Whenever the string "polar" turns up in a line of the data below, copy that line.

**SOURCE MATERIAL:**
--- --- ---

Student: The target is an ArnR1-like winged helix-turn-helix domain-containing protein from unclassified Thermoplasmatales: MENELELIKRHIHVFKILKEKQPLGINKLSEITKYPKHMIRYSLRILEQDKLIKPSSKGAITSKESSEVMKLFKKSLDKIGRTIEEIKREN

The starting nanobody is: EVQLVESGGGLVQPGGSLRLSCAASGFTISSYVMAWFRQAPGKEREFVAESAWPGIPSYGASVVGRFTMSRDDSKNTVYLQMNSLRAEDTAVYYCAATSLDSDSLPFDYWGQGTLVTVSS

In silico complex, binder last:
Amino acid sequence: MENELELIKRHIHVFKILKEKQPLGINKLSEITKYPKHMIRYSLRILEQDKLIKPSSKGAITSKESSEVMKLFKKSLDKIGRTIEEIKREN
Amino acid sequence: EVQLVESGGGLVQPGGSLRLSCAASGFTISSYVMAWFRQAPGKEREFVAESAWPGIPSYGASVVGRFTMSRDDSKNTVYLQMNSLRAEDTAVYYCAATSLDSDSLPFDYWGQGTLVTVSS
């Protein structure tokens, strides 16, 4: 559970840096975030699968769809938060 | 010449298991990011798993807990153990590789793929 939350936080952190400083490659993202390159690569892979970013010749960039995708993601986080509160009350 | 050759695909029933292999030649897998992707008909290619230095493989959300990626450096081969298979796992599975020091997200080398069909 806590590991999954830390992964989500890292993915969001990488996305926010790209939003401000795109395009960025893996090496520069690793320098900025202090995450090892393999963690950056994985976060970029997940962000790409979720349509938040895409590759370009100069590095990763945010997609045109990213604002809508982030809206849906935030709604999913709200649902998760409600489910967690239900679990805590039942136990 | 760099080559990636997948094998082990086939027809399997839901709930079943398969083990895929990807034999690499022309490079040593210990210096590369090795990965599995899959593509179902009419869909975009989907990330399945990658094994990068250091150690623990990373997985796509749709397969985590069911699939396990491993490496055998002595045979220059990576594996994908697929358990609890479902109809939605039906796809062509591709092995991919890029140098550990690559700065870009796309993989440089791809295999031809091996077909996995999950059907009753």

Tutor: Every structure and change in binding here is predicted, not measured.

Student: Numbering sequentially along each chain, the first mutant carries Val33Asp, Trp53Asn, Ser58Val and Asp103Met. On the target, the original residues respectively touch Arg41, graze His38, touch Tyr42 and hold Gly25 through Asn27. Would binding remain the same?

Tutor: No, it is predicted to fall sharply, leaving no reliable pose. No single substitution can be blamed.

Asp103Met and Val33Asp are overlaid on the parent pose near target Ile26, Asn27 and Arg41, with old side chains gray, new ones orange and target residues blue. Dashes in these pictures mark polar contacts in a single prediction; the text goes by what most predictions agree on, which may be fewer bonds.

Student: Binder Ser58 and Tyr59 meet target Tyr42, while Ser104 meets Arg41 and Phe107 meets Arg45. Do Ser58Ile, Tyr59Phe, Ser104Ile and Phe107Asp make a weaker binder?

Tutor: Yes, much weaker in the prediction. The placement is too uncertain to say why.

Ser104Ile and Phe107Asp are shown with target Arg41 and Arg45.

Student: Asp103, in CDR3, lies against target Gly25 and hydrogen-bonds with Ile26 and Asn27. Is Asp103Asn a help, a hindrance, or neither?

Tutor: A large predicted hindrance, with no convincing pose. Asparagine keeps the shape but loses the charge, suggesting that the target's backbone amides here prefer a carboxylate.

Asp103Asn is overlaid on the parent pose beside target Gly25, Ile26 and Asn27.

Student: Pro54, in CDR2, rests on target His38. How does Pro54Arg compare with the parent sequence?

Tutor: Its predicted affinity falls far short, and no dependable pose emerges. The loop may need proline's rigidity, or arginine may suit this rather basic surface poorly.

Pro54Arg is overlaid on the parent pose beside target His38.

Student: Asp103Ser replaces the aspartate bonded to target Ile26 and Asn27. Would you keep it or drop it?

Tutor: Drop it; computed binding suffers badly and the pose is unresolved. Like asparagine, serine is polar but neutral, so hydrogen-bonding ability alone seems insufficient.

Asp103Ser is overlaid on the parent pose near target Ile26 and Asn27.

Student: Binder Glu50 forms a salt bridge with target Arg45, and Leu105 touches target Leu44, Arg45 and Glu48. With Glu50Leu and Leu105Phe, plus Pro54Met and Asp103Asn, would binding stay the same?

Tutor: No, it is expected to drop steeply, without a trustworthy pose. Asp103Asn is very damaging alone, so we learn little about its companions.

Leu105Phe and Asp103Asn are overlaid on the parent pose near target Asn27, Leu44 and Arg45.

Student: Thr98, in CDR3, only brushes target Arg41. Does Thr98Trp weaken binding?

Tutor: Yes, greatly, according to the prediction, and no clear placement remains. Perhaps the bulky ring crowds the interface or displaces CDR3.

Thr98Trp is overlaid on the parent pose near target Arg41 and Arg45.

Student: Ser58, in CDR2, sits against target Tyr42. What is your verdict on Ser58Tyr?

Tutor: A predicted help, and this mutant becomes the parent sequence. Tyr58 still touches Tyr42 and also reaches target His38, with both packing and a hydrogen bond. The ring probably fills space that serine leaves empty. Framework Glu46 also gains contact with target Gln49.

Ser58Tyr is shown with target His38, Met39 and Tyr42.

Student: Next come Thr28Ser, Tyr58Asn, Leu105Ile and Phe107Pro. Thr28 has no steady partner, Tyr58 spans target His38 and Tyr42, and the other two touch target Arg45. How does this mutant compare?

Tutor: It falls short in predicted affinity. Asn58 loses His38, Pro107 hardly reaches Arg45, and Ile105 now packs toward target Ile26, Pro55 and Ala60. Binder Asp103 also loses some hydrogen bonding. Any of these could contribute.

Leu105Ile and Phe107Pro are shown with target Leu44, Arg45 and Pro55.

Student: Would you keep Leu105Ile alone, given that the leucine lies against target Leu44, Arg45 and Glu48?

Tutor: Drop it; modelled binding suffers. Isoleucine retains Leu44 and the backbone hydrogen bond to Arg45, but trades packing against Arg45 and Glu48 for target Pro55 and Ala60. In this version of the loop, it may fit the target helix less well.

--- --- ---

**SOLUTION TO THIS TASK:**
Asp103Met and Val33Asp are overlaid on the parent pose near target Ile26, Asn27 and Arg41, with old side chains gray, new ones orange and target residues blue. Dashes in these pictures mark polar contacts in a single prediction; the text goes by what most predictions agree on, which may be fewer bonds.
Tutor: Drop it; computed binding suffers badly and the pose is unresolved. Like asparagine, serine is polar but neutral, so hydrogen-bonding ability alone seems insufficient.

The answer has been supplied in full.